Assignment: The answer must be every line of the records below that contains the word "binding", copied out.

:::::

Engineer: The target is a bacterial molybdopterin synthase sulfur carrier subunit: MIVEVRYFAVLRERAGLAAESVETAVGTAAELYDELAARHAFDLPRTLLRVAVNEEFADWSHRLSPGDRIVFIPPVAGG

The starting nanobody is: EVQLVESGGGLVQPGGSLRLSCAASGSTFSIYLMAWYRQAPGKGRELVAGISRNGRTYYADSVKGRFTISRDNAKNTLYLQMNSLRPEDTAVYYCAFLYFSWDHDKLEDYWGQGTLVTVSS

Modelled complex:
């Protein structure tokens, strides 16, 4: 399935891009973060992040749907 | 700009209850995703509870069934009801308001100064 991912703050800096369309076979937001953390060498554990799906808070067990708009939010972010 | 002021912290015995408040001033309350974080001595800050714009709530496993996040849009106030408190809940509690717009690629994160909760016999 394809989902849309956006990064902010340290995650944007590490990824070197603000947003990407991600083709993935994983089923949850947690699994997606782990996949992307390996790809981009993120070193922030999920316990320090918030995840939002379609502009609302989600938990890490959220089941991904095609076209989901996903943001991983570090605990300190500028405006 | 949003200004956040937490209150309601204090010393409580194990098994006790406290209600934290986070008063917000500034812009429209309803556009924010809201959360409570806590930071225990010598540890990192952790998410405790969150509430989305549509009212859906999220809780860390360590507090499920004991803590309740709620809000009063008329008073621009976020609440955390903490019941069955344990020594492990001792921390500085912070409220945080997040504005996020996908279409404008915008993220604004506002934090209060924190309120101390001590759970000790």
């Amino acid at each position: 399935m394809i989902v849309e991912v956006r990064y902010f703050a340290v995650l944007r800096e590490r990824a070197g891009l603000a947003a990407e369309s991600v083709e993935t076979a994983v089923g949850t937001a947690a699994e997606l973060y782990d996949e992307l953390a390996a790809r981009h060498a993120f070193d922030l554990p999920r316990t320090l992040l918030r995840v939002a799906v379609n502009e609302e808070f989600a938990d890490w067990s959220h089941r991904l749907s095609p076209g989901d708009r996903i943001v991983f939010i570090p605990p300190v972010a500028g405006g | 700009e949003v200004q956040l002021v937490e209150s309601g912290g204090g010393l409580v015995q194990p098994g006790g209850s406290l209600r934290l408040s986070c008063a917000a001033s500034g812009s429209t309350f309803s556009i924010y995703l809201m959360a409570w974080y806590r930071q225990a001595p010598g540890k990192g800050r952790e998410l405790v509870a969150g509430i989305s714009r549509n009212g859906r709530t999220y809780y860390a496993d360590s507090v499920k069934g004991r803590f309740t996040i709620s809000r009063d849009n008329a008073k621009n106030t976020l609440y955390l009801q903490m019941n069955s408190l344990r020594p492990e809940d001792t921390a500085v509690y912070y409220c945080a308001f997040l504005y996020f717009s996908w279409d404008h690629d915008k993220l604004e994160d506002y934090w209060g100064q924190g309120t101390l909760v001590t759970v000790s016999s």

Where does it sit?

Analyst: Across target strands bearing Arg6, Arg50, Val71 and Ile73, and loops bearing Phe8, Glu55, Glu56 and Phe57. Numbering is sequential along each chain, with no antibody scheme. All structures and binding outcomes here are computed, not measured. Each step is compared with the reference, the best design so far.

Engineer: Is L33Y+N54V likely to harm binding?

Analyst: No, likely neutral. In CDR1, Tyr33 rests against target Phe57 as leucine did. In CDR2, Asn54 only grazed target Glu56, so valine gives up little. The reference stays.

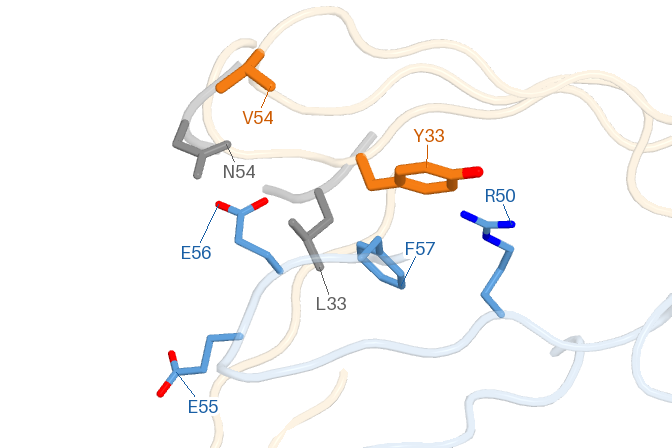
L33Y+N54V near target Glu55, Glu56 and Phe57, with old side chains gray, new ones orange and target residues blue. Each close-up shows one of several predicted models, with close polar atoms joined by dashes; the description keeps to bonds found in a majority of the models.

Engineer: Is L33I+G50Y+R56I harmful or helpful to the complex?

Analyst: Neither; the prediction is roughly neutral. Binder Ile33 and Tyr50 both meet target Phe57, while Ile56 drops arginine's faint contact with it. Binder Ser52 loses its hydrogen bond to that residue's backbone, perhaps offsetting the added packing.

:::::

Result:
Analyst: Across target strands bearing Arg6, Arg50, Val71 and Ile73, and loops bearing Phe8, Glu55, Glu56 and Phe57. Numbering is sequential along each chain, with no antibody scheme. All structures and binding outcomes here are computed, not measured. Each step is compared with the reference, the best design so far.
Engineer: Is L33Y+N54V likely to harm binding?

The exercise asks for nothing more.